Derivative of $\Bbb C^{n \times n} \to \Bbb C^{n \times n}$ function If function $f : \Bbb C^{n \times n} \to \Bbb C^{n \times n}$ is defined by$$ f(X) := X A X^{H} - X B - E X^{H} + F $$ find the derivative $\frac{\partial f}{\partial X}$. Here, $X^{H}$ denotes the complex conjugate transpose of $X$.
I want to do this as I want to find out the minimizer of  trace$(f(X))$ , so I want to differentiate and find out the optimal $X$, i.e.,
$$\underset{X}{\min} \quad\mbox{Trace} \left( f(X) \right)$$

How do I find the derivative of $f$ with respect to $X$? I consulted the matrix cookbook but did not find the relevant results. I only found results pertaining to vectors but here the derivative is with respect to a matrix.
 A: $
\def\l{\left}
\def\r{\right}
\def\o{{\tt1}}
\def\p{\partial}
\def\lr#1{\l(#1\r)}
\def\trace#1{\operatorname{Tr}\lr{#1}}
\def\grad#1#2{\frac{\p #1}{\p #2}}
\def\c#1{\color{red}{#1}}
$Assume that
$A=A^H,E=B^H\;{\rm and}\;F=F^H\,$
which ensures that the trace is real-valued.

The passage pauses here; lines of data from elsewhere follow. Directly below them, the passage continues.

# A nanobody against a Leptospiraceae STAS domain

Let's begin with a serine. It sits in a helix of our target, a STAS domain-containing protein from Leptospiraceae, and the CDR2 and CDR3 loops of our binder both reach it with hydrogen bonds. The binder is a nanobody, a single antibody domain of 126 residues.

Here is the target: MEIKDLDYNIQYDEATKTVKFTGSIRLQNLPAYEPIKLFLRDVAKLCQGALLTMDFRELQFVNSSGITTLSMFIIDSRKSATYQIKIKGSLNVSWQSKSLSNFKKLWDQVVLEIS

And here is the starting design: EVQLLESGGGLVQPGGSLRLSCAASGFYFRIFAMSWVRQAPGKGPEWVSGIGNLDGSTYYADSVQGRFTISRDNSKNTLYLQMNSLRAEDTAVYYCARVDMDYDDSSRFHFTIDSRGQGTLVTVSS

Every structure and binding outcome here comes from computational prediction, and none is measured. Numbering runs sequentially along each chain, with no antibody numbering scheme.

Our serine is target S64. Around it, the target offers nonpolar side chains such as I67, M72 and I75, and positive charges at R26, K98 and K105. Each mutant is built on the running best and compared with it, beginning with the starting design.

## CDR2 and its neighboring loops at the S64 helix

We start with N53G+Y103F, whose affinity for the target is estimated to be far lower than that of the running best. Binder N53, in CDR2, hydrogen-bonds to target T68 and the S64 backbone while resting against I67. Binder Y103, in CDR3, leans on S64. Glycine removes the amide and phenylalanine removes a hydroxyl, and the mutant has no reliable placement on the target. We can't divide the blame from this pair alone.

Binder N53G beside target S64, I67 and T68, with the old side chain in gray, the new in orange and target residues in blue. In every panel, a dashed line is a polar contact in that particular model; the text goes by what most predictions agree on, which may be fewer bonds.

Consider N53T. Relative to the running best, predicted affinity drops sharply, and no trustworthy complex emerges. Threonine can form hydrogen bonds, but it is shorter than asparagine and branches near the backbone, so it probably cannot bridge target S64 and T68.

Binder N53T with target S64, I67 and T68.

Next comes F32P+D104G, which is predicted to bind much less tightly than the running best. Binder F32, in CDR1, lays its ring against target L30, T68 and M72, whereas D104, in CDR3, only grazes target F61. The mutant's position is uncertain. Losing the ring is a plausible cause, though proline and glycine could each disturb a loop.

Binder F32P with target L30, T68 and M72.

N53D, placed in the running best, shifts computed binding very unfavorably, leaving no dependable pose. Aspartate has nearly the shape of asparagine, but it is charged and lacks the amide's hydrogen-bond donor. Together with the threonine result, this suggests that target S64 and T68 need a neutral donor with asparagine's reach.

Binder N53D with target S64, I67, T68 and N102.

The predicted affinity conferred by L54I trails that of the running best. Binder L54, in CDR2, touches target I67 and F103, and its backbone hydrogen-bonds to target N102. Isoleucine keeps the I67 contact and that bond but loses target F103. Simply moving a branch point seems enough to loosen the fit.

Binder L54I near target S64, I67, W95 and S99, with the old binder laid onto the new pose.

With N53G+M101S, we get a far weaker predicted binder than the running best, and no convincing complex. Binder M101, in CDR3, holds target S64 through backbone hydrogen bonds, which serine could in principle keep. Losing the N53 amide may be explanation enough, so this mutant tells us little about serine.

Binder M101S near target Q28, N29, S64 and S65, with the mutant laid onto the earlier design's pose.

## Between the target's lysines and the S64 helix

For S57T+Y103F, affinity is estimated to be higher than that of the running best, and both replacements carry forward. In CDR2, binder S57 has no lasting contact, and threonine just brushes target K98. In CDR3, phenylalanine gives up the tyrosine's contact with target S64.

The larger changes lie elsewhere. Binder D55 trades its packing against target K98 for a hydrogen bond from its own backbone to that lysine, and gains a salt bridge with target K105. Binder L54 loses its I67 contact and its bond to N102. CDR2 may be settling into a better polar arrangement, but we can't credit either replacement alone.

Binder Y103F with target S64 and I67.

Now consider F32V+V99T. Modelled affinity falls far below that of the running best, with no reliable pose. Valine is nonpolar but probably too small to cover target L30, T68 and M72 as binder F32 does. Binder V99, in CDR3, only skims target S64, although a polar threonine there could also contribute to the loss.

$\big($NB: This implies that
$\,A^*=A^T\;{\rm and}\;E^*=B^T\big)$
Let's also introduce a colon as a convenient product notation for the trace
$$\eqalign{
A:B &= \sum_{i=1}^m\sum_{j=1}^n A_{ij}B_{ij} \;=\; \trace{AB^T} \\
}$$
Use colon products to rewrite the objective function,
then calculate its differential and gradient.
$$\eqalign{
\phi &= X:\lr{AX^H}^T - X:B^T - B^H:\lr{X^H}^T + \trace{F} \\
d\phi &= dX:\lr{X^*A^*} - dX:B^T \\
\grad{\phi}{X} &= \lr{X^*A^* - B^T} \;=\; \lr{XA-E}^* \\
}$$
Setting the gradient to zero yields an optimal solution of $\;X=EA^{-1}$
Notice that during the differentiation process, $X$ and $X^H$ are treated as independent variables. This is called Wirtinger differentiation (aka the $\,\mathbb{CR}\,$- Calculus).

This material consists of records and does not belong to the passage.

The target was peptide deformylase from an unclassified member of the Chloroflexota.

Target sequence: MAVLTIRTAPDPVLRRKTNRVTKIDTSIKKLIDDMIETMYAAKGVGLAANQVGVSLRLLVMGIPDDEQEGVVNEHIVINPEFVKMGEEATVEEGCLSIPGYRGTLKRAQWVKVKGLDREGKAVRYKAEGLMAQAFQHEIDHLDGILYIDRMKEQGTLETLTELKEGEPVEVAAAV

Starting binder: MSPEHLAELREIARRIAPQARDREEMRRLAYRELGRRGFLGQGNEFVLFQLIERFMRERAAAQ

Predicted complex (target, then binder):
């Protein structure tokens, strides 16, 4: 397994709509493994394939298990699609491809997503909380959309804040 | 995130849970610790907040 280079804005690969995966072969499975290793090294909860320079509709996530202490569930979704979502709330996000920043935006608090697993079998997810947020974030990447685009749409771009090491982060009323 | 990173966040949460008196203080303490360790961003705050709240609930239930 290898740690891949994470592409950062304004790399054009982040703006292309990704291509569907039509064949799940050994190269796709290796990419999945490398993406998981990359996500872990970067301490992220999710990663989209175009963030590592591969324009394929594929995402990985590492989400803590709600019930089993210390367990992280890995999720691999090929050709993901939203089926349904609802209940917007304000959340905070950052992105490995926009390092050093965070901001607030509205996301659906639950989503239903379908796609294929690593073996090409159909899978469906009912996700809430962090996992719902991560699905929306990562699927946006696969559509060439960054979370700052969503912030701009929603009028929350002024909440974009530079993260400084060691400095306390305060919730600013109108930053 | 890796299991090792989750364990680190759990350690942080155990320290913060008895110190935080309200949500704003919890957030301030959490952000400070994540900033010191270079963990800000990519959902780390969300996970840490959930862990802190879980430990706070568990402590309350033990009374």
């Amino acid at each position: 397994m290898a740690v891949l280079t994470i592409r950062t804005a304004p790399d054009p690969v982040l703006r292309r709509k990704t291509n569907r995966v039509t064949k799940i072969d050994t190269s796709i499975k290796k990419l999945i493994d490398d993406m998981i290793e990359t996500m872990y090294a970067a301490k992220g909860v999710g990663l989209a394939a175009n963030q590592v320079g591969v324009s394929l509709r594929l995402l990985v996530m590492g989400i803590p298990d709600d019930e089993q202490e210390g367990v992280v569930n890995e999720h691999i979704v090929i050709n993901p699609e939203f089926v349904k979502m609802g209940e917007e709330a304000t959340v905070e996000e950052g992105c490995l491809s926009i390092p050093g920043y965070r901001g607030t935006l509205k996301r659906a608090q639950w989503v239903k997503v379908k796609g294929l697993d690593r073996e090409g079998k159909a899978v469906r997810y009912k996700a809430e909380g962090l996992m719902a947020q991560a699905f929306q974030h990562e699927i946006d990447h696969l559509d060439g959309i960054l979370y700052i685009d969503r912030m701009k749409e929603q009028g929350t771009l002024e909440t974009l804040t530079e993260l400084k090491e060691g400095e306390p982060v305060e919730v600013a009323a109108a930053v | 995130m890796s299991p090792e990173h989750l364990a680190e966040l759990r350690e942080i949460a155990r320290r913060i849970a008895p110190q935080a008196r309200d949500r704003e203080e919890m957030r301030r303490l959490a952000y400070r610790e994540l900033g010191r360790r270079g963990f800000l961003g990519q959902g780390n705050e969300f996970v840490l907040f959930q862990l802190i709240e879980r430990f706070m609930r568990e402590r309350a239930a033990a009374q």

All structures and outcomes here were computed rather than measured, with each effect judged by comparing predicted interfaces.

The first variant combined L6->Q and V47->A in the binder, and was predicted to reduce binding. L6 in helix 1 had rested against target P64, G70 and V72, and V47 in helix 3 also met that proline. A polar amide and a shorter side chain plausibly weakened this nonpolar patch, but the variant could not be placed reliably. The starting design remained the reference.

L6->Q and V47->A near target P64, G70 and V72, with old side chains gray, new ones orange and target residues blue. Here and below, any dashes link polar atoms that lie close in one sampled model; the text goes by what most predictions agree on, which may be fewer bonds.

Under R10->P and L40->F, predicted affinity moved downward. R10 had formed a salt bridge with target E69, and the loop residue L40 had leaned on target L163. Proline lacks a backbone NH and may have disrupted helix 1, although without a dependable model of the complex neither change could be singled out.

If you calculate the gradient wrt $X^H$ instead, you will find that
$$\eqalign{
\grad{\phi}{X^H} &= \lr{XA-E}^T \\
}$$
and the optimal solution is the same.
A: Since there's some debate about what question you intended, I'm going to address the real situation, as it is less complicated.
You want to compute $\dfrac{\partial F}{\partial X}Y$, i.e., the directional derivative in direction $Y$ (which is another matrix). This is the best way to handle the derivative as a linear map when the inputs are matrices. I'm going to write $^\top$ for the transpose.
We have
\begin{align*}
\frac{\partial f}{\partial X}Y &= \lim_{t\to 0} \frac{F(X+tY)-F(X)}t  \\
&= \lim_{t\to 0}\frac1t \big((X+tY)A(X+tY)^\top - (X+tY)B - E(X+tY)^\top+F-XAX^\top+XB +EX^\top - F\big) \\
&= \lim_{t\to 0} \frac{tYAX^\top + tXAY^\top + t^2YAY^\top - tYB-tEY^\top}t \\
&= YAX^\top + XAY^\top - YB - EY^\top.
\end{align*}
Note that there is no more concise formula, as the answer involves both $Y$ and $Y^\top$.